I think this guy is onto something. And yeah I don’t know if I can trust my worldview anymore.
Like how I went to the desert, I went to the ocean because it reflected my subconscious. Rain fell steadily and strong winds propelled massive waves into the cliff-sides. I stood on the edge when a blast of wind pushed me back a step or two. I had never seen an aquamarine ocean before. There was a haunting beauty to the place; it was the same feeling as I went into the desert. I couldn’t have picked a worse time to come here. But I suppose that affords a view of a place most people don’t get to see (not sure that makes sense). The truth is I am turbulent lately. I see who I was and I see who I am and I see a little of who I can be.
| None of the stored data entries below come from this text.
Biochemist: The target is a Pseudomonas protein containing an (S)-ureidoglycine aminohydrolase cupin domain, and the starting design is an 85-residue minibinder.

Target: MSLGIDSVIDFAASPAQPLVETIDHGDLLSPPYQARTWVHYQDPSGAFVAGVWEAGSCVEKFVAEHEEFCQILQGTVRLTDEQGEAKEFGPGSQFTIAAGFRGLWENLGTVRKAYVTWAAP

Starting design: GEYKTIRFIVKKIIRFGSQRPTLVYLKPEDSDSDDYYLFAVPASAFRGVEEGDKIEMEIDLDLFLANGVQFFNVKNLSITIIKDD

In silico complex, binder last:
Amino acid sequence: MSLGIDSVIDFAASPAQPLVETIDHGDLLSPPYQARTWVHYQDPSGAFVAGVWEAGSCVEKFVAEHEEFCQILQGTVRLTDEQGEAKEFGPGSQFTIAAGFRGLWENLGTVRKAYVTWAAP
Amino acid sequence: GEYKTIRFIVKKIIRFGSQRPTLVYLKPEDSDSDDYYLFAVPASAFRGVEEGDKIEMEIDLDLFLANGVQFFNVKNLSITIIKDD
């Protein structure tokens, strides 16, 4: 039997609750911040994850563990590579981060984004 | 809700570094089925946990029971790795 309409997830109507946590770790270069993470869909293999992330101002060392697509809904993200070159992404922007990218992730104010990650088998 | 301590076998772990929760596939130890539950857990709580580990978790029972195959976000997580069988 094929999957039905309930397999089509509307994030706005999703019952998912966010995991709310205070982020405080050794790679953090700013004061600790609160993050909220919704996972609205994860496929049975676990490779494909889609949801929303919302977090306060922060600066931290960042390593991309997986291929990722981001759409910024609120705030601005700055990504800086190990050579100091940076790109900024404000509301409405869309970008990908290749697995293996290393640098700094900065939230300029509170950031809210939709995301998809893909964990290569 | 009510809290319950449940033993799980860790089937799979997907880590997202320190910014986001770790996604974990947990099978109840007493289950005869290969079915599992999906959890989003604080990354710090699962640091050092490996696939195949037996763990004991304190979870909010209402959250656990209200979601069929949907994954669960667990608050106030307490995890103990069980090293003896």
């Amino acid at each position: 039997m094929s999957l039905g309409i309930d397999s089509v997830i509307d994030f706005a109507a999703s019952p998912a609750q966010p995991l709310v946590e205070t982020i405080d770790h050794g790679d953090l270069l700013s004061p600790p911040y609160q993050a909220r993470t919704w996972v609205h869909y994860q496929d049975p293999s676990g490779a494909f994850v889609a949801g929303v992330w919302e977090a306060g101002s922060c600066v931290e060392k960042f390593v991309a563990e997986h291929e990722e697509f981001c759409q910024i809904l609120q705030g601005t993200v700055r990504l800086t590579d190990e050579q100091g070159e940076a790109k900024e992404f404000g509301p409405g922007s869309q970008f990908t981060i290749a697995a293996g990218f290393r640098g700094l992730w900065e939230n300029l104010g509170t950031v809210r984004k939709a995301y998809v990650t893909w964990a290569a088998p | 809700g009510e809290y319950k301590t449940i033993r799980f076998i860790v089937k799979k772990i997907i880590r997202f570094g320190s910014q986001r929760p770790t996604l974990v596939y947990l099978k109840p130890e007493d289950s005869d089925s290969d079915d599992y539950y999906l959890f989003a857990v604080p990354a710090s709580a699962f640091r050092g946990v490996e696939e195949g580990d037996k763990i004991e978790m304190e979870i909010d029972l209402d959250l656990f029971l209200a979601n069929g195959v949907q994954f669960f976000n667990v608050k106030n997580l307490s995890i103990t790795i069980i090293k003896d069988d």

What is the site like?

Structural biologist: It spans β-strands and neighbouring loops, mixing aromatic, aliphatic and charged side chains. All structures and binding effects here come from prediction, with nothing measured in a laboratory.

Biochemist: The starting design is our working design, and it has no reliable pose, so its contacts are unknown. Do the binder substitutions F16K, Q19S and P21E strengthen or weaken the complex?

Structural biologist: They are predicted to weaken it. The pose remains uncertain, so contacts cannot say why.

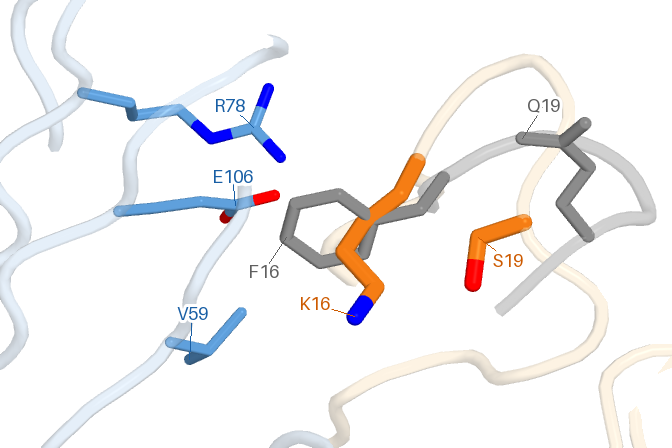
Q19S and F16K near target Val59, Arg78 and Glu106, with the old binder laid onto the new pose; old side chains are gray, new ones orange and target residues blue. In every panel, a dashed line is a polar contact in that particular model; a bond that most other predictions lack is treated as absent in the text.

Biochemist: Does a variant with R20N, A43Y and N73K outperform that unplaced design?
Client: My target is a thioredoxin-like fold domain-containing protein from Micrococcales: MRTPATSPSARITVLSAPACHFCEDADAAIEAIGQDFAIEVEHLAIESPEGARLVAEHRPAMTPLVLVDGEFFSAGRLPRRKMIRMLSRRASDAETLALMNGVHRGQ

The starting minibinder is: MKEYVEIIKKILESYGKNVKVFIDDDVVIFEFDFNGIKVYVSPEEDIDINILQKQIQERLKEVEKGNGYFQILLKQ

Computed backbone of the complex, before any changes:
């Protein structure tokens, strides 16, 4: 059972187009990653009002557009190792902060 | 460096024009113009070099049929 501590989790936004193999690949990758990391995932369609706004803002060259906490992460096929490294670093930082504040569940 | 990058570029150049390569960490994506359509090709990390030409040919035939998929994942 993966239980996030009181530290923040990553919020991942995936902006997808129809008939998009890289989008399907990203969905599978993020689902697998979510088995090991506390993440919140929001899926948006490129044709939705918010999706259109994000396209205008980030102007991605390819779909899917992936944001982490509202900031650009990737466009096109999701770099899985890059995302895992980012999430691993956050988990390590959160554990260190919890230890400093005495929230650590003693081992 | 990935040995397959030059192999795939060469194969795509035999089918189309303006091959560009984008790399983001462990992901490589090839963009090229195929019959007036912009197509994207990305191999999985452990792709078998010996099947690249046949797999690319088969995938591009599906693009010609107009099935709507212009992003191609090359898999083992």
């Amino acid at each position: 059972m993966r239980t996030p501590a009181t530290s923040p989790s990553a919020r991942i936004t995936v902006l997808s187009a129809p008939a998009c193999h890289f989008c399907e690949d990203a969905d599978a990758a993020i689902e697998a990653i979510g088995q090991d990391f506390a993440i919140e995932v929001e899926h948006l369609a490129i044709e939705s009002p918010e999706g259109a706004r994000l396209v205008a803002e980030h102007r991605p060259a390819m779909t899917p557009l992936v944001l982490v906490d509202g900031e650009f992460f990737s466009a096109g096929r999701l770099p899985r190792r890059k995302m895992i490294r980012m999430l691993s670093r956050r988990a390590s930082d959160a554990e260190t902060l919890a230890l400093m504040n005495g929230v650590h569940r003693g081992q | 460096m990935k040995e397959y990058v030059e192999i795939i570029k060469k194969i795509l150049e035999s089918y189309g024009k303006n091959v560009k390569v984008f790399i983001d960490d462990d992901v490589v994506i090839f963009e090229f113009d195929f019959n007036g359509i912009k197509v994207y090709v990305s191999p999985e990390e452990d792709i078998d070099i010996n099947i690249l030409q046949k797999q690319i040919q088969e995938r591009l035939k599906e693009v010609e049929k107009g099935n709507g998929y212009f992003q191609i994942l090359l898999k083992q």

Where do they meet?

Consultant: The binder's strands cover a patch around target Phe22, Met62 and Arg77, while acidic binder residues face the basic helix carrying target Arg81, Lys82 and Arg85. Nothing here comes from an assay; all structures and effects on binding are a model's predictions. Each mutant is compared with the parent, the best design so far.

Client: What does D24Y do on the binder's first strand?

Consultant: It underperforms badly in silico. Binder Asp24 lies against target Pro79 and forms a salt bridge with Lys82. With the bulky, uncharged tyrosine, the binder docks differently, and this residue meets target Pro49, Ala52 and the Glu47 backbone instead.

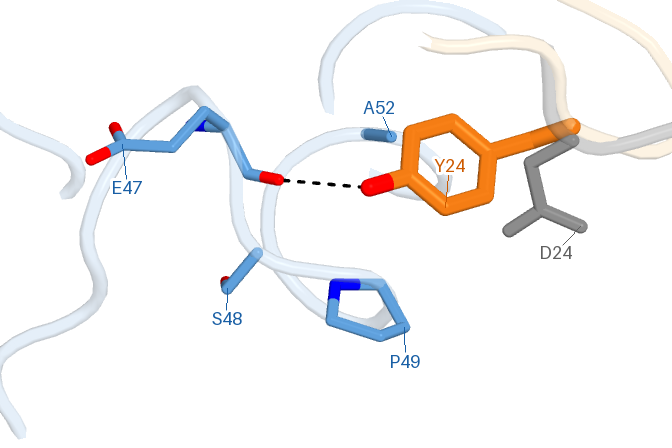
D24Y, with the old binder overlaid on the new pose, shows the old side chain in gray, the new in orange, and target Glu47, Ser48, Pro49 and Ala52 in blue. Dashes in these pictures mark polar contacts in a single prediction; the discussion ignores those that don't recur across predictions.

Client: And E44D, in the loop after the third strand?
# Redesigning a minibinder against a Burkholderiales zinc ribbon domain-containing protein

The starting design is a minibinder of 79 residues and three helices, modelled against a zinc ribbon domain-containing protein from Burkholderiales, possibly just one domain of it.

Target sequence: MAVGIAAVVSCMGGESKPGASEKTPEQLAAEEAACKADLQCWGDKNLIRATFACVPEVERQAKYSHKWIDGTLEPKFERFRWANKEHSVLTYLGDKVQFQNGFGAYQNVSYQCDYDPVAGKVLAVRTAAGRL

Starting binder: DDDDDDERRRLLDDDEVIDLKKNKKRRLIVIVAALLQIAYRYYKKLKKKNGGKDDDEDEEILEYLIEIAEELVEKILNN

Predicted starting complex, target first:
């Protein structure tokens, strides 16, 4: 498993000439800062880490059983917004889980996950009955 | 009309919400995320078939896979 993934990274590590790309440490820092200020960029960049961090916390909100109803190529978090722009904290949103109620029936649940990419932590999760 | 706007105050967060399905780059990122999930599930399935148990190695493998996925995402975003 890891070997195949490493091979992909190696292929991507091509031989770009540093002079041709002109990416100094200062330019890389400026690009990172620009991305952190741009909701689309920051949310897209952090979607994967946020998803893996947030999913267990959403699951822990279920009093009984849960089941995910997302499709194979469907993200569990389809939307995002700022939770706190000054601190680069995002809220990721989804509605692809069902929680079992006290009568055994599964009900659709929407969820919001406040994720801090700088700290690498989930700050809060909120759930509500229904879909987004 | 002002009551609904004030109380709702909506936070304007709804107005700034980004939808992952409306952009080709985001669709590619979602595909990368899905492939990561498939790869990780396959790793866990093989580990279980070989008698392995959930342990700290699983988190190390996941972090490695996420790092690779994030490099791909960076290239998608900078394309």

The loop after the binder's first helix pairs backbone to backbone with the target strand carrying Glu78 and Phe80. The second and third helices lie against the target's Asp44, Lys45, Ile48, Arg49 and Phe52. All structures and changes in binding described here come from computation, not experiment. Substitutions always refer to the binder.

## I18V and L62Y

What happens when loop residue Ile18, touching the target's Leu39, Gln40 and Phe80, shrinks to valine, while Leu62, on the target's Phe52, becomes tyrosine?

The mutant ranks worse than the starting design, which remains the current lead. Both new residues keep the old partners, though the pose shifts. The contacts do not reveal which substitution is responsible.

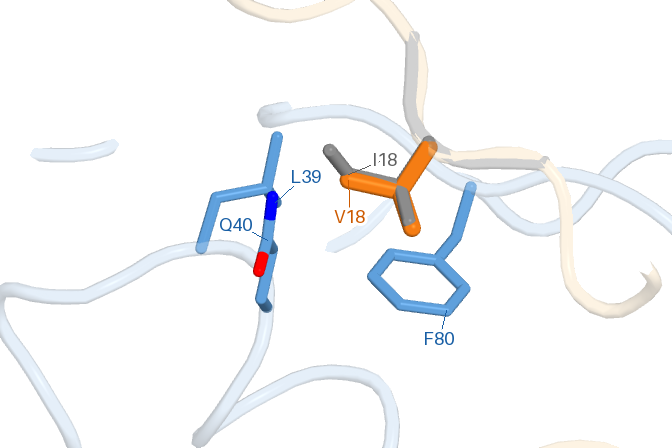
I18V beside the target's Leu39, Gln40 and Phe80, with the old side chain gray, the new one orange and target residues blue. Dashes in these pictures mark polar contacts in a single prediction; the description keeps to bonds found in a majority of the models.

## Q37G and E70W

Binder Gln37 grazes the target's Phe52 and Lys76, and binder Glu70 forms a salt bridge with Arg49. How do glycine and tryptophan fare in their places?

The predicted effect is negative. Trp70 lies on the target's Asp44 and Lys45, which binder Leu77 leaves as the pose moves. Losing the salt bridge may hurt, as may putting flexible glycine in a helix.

A week ago, Khari and I walked the hillsides surrounding Alhambra. He had told me an interesting story: A man goes to a spiritual healer because he feels lost. The spiritual healer tasked him with going into the wilderness and observing the various birds. He agrees. Out there he took note of a lone hawk swooping down at prey. There was a flock of ducks flying east. He goes on until he stumbles across two swans bathing by one another. There were eventually too many birds to account for. He returns, not feeling any better. I don’t get it, he says to the healer. To which, the healer says: The birds are like people except they know their roles in life. In your life it’s up to you figure out what kind of bird you are, and then you’ll know your place and purpose. Are you one that sticks to a flock? Are you a lone hunter? Or are you meant to find one other bird?
I had thought I was one of those monogamous birds that sticks with their partner for the rest of their life. But maybe I’m meant to just do my own thing… I always thought it was because I have a lot of love in me, I can provide a lot of love to someone else. But when you have a lot of love, you have a lot of hate haha. Maybe I meant to love a lot of people. Different friends, family, a partner, strangers, and so on, and then distribute some hate throughout them! No, that sounds miserable. Sometimes I want to mitigate my interaction with the world for the fear I’ll simply ruin another person’s life. The idea of hurting another girl horrifies me. I’m terrified of that first argument, of losing control…
One cannot be non-participatory in life; one should live their life to the fullest extent, and that means going through the fears… I think I fear my masculinity. I need to confront it. It’s strange I picked up the book Amateur randomly from a book drive –something drew me to it. And it’s exactly about confronting masculinity except from a trans-man’s perspective as he enters the world of boxing. Very interesting stuff.
I fell asleep after seeing old friends. Sacramento felt like a place for people who prefer to be in flocks. It was nice to experience that, but I don’t think that’s who I am?